作为目前应用最为广泛的全球导航卫星系统（GNSS）高精度定位技术，针对实时动态相对定位（RTK）完好性的研究一直是工业界和学术界的研究热点所在，也是决定其能否用于自动驾驶等生命安全相关领域的难点问题。然而，目前对RTK完好性的研究主要停留在概念讨论及用户端算法层面，存在性能指标界定不清晰以及算法复杂不具有普适性等问题，同时缺乏系统性的分析框架和解决方案。本文通过对航空领域各类增强系统的研究，发现其完好性解决方案涉及需求分析、风险源分析、完好性指标分配、监测方案设计、验证方案设计等多个环节。其中，完好性指标分配环节承接用户需求和监测器性能要求，涉及总体分析流程和框架的建立，是后续进行具体监测器设计及验证的基础，也是整体完好性解决方案的核心。为此，本文借鉴地基增强系统（GBAS）中风险分配流程，提出了RTK完好性指标分配方法，推导出适用于卡尔曼滤波器的最大可允许测量误差（MERR）计算公式，从概率指标和误差界限两个层面给出完整的指标分配方案。本文所提方法和分配示例能为RTK服务提供商构建完好性解决方案以及推进相关服务性能规范的建设提供理论支持与数据参考。
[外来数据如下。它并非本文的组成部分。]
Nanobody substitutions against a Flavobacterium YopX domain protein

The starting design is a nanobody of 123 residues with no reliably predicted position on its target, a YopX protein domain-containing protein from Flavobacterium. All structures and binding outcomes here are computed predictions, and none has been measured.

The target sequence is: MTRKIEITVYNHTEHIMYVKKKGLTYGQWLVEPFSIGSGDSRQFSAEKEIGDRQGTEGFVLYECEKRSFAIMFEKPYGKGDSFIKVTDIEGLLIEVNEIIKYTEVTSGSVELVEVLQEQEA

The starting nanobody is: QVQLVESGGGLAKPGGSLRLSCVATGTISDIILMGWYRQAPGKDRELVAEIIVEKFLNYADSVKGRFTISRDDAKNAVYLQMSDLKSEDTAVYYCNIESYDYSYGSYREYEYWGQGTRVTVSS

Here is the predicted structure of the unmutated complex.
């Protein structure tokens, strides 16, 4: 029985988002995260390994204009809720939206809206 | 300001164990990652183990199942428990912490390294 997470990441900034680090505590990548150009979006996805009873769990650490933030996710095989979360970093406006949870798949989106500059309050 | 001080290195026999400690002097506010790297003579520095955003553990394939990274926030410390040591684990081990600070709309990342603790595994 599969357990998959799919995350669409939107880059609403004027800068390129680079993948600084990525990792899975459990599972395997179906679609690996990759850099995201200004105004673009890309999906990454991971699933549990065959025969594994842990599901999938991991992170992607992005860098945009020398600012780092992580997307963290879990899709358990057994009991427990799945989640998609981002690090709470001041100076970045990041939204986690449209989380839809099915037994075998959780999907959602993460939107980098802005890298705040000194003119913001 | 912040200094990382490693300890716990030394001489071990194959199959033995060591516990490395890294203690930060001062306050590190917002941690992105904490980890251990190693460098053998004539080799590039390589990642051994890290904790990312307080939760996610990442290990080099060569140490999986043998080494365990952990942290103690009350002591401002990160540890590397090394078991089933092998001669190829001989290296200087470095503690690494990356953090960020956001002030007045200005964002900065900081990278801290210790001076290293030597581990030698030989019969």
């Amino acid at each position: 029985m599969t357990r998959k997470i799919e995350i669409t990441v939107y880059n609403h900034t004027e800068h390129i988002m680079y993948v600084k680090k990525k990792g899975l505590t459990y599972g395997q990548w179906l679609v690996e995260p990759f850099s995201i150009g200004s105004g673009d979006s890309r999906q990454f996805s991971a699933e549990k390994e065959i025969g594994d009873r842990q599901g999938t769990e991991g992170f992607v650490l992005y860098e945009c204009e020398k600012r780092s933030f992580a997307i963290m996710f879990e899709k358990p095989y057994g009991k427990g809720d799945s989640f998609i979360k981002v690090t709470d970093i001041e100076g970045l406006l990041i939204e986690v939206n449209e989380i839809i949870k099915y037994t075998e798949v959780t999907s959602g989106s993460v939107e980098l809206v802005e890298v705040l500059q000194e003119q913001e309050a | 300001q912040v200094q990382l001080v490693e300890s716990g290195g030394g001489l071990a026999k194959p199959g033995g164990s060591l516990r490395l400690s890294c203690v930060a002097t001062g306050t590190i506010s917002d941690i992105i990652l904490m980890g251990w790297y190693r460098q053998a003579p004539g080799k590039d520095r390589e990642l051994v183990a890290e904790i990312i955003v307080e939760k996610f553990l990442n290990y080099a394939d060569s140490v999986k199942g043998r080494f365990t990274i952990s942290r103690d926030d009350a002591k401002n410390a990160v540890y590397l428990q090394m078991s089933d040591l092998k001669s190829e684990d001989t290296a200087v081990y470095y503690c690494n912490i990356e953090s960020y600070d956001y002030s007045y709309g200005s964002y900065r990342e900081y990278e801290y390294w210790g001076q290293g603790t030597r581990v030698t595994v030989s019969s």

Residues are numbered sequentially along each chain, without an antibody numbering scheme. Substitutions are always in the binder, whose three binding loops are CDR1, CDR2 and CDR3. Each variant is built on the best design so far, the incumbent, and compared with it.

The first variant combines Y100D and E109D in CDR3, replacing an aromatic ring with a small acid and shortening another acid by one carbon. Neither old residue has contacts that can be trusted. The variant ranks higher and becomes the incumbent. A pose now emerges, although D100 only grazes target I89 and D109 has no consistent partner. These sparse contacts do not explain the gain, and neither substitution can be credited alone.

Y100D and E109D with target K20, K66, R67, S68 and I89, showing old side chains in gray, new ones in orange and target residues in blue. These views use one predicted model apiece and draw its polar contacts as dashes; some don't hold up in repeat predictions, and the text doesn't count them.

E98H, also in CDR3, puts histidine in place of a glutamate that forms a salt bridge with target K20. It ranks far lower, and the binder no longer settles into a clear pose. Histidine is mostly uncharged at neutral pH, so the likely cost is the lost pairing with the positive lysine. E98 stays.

As the most widely used high-precision positioning technology of the Global Navigation Satellite System (GNSS), the research on the integrity of Real-Time Kinematic relative positioning (RTK) remains a hot topic in the industry and academia area, and it is also a difficult problem that determines whether it can be used in life safety-related fields such as autonomous driving. However, current research on RTK integrity mainly focuses on the level of conceptual discussion and user-end algorithms, resulting in problems such as unclear definition of performance indicators and complex algorithms that makes these algorithms not universal, and also lacks of systematic analysis framework and solutions. Through the study of various augmentation systems in the aviation field, this paper finds that its integrity solution involves multiple stages such as demand analysis, risk source analysis, integrity indicator allocation, monitoring scheme design, and verification scheme design. Among them, the integrity indicator allocation stage undertakes user needs and monitor performance requirements, involving the establishment of an overall analysis process and framework, remaining the basis for subsequent specific monitor design and verification, and thus becomes the core of the overall integrity solution. To this end, this paper draws on the risk indicator allocation process in the Ground-Based Augmentation System (GBAS) then proposes an RTK integrity indicator allocation method, deriving the Maximum Allowable Measurement Error (MERR) calculation formula appli-cable to the Kalman filter, and giving a complete indicator allocation scheme from the two levels of probability indicator and error limit. The method and allocation example proposed in this paper can provide theoretical support and data reference for RTK service providers to build integrity solutions and promote the construction of relevant service performance specifications.